> The problem
The full listing is to be transcribed exactly, with each picture left out.

> Study material

·····

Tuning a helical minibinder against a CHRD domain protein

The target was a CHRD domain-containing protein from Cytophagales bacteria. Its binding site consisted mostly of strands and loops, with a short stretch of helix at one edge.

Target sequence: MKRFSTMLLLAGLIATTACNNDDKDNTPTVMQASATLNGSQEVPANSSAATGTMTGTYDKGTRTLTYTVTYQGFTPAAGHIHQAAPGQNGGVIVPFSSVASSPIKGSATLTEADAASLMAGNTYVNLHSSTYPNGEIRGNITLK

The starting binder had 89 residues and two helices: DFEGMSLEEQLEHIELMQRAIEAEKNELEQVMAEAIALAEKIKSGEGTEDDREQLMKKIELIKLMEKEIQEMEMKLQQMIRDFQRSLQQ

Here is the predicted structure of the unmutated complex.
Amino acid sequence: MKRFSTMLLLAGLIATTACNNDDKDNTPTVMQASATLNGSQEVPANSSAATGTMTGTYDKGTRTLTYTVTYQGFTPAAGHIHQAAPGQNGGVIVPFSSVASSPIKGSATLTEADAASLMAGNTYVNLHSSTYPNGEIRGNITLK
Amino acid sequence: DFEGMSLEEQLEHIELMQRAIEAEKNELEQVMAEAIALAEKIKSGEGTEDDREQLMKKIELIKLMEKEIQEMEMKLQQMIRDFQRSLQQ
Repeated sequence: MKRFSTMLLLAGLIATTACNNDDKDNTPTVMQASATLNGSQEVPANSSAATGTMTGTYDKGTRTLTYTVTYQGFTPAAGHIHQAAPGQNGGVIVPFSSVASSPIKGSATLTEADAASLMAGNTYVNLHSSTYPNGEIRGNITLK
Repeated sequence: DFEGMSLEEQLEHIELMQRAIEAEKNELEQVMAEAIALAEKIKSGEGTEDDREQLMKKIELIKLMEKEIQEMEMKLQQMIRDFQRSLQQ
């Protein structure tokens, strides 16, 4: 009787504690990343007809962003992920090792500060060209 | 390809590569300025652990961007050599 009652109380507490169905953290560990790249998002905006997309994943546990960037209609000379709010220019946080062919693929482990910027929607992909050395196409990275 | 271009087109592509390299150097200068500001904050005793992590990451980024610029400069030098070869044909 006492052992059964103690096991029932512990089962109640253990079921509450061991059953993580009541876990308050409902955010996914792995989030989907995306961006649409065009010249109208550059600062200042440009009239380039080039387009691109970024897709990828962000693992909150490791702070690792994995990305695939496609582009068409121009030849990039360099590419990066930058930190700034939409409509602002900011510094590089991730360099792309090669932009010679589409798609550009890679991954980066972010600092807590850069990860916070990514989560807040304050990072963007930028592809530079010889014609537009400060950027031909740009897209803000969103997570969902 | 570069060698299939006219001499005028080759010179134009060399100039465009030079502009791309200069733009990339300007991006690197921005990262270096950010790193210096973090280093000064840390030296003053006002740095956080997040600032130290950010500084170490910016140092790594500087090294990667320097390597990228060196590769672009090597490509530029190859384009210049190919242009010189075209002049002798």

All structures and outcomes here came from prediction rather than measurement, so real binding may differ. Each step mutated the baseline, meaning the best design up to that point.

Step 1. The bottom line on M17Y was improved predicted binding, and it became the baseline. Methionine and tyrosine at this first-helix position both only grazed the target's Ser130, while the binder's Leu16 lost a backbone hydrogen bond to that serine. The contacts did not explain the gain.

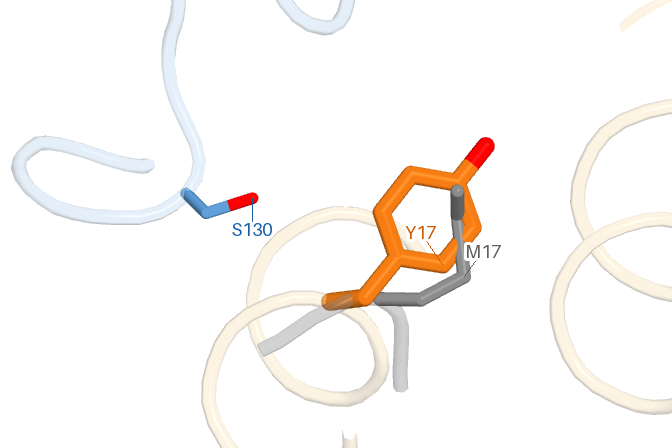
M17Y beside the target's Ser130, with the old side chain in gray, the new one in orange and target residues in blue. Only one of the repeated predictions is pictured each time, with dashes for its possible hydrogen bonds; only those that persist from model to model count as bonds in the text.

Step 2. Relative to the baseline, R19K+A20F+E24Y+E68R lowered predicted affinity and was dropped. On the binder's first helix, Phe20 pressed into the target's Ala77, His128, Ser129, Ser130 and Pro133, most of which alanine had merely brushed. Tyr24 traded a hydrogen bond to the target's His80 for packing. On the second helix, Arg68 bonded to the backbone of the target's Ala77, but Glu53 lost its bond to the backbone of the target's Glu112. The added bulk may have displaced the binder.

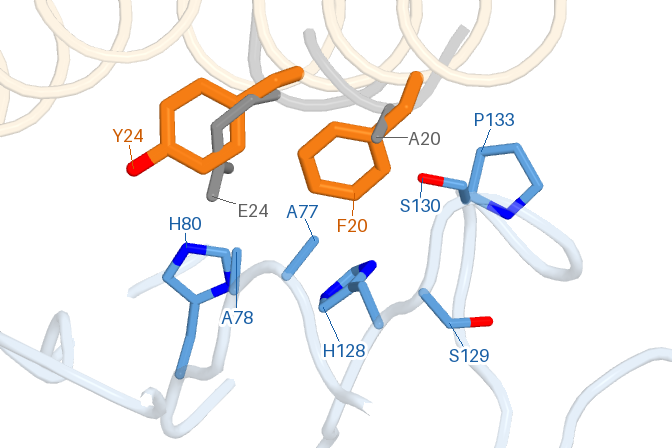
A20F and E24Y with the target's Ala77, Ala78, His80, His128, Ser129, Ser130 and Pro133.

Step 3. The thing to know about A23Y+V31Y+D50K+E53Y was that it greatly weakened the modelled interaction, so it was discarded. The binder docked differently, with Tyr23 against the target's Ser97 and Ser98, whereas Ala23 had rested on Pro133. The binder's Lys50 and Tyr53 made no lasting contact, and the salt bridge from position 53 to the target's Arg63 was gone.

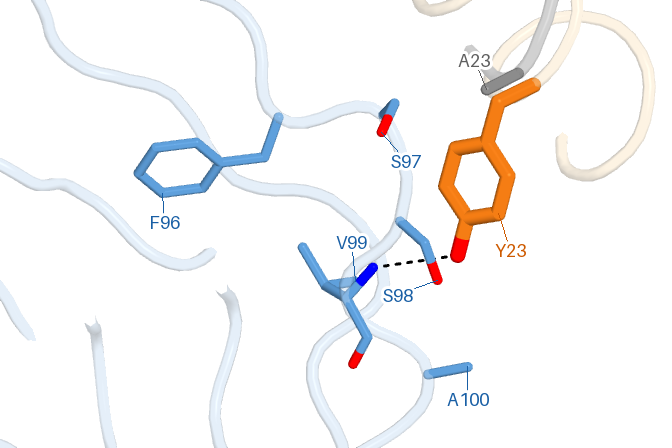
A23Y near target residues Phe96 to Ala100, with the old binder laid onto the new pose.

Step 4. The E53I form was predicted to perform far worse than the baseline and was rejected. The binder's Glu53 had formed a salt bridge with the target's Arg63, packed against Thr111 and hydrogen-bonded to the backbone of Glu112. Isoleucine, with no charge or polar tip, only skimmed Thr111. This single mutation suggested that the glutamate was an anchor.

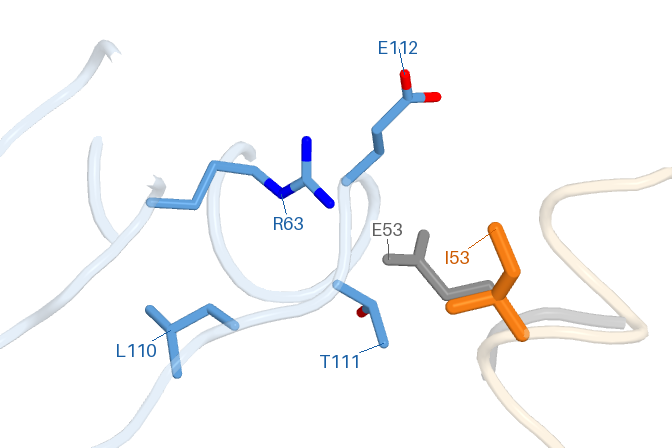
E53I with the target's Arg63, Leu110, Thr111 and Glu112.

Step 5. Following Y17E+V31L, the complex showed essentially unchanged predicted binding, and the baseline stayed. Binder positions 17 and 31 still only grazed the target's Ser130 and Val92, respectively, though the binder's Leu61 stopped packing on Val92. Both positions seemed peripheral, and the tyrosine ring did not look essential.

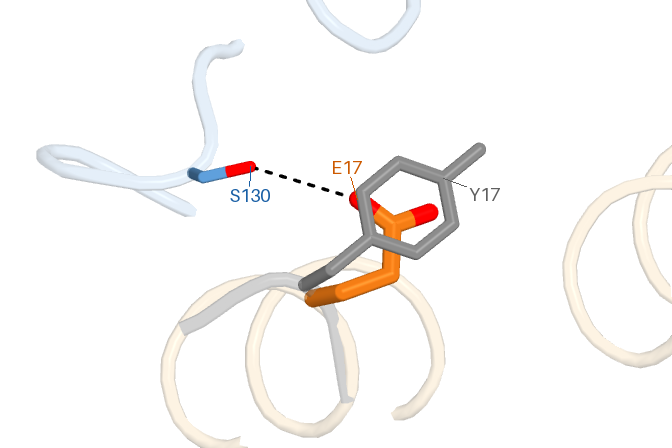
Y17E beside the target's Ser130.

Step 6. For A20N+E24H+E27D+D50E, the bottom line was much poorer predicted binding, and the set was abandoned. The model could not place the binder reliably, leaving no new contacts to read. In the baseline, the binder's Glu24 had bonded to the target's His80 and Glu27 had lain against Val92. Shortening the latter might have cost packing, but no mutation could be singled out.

·····

> Written response
Tuning a helical minibinder against a CHRD domain protein

The target was a CHRD domain-containing protein from Cytophagales bacteria. Its binding site consisted mostly of strands and loops, with a short stretch of helix at one edge.

Target sequence: MKRFSTMLLLAGLIATTACNNDDKDNTPTVMQASATLNGSQEVPANSSAATGTMTGTYDKGTRTLTYTVTYQGFTPAAGHIHQAAPGQNGGVIVPFSSVASSPIKGSATLTEADAASLMAGNTYVNLHSSTYPNGEIRGNITLK

The starting binder had 89 residues and two helices: DFEGMSLEEQLEHIELMQRAIEAEKNELEQVMAEAIALAEKIKSGEGTEDDREQLMKKIELIKLMEKEIQEMEMKLQQMIRDFQRSLQQ

Here is the predicted structure of the unmutated complex.
Amino acid sequence: MKRFSTMLLLAGLIATTACNNDDKDNTPTVMQASATLNGSQEVPANSSAATGTMTGTYDKGTRTLTYTVTYQGFTPAAGHIHQAAPGQNGGVIVPFSSVASSPIKGSATLTEADAASLMAGNTYVNLHSSTYPNGEIRGNITLK
Amino acid sequence: DFEGMSLEEQLEHIELMQRAIEAEKNELEQVMAEAIALAEKIKSGEGTEDDREQLMKKIELIKLMEKEIQEMEMKLQQMIRDFQRSLQQ
Repeated sequence: MKRFSTMLLLAGLIATTACNNDDKDNTPTVMQASATLNGSQEVPANSSAATGTMTGTYDKGTRTLTYTVTYQGFTPAAGHIHQAAPGQNGGVIVPFSSVASSPIKGSATLTEADAASLMAGNTYVNLHSSTYPNGEIRGNITLK
Repeated sequence: DFEGMSLEEQLEHIELMQRAIEAEKNELEQVMAEAIALAEKIKSGEGTEDDREQLMKKIELIKLMEKEIQEMEMKLQQMIRDFQRSLQQ
């Protein structure tokens, strides 16, 4: 009787504690990343007809962003992920090792500060060209 | 390809590569300025652990961007050599 009652109380507490169905953290560990790249998002905006997309994943546990960037209609000379709010220019946080062919693929482990910027929607992909050395196409990275 | 271009087109592509390299150097200068500001904050005793992590990451980024610029400069030098070869044909 006492052992059964103690096991029932512990089962109640253990079921509450061991059953993580009541876990308050409902955010996914792995989030989907995306961006649409065009010249109208550059600062200042440009009239380039080039387009691109970024897709990828962000693992909150490791702070690792994995990305695939496609582009068409121009030849990039360099590419990066930058930190700034939409409509602002900011510094590089991730360099792309090669932009010679589409798609550009890679991954980066972010600092807590850069990860916070990514989560807040304050990072963007930028592809530079010889014609537009400060950027031909740009897209803000969103997570969902 | 570069060698299939006219001499005028080759010179134009060399100039465009030079502009791309200069733009990339300007991006690197921005990262270096950010790193210096973090280093000064840390030296003053006002740095956080997040600032130290950010500084170490910016140092790594500087090294990667320097390597990228060196590769672009090597490509530029190859384009210049190919242009010189075209002049002798």

All structures and outcomes here came from prediction rather than measurement, so real binding may differ. Each step mutated the baseline, meaning the best design up to that point.

Step 1. The bottom line on M17Y was improved predicted binding, and it became the baseline. Methionine and tyrosine at this first-helix position both only grazed the target's Ser130, while the binder's Leu16 lost a backbone hydrogen bond to that serine. The contacts did not explain the gain.

M17Y beside the target's Ser130, with the old side chain in gray, the new one in orange and target residues in blue. Only one of the repeated predictions is pictured each time, with dashes for its possible hydrogen bonds; only those that persist from model to model count as bonds in the text.

Step 2. Relative to the baseline, R19K+A20F+E24Y+E68R lowered predicted affinity and was dropped. On the binder's first helix, Phe20 pressed into the target's Ala77, His128, Ser129, Ser130 and Pro133, most of which alanine had merely brushed. Tyr24 traded a hydrogen bond to the target's His80 for packing. On the second helix, Arg68 bonded to the backbone of the target's Ala77, but Glu53 lost its bond to the backbone of the target's Glu112. The added bulk may have displaced the binder.

A20F and E24Y with the target's Ala77, Ala78, His80, His128, Ser129, Ser130 and Pro133.

Step 3. The thing to know about A23Y+V31Y+D50K+E53Y was that it greatly weakened the modelled interaction, so it was discarded. The binder docked differently, with Tyr23 against the target's Ser97 and Ser98, whereas Ala23 had rested on Pro133. The binder's Lys50 and Tyr53 made no lasting contact, and the salt bridge from position 53 to the target's Arg63 was gone.

A23Y near target residues Phe96 to Ala100, with the old binder laid onto the new pose.

Step 4. The E53I form was predicted to perform far worse than the baseline and was rejected. The binder's Glu53 had formed a salt bridge with the target's Arg63, packed against Thr111 and hydrogen-bonded to the backbone of Glu112. Isoleucine, with no charge or polar tip, only skimmed Thr111. This single mutation suggested that the glutamate was an anchor.

E53I with the target's Arg63, Leu110, Thr111 and Glu112.

Step 5. Following Y17E+V31L, the complex showed essentially unchanged predicted binding, and the baseline stayed. Binder positions 17 and 31 still only grazed the target's Ser130 and Val92, respectively, though the binder's Leu61 stopped packing on Val92. Both positions seemed peripheral, and the tyrosine ring did not look essential.

Y17E beside the target's Ser130.

Step 6. For A20N+E24H+E27D+D50E, the bottom line was much poorer predicted binding, and the set was abandoned. The model could not place the binder reliably, leaving no new contacts to read. In the baseline, the binder's Glu24 had bonded to the target's His80 and Glu27 had lain against Val92. Shortening the latter might have cost packing, but no mutation could be singled out.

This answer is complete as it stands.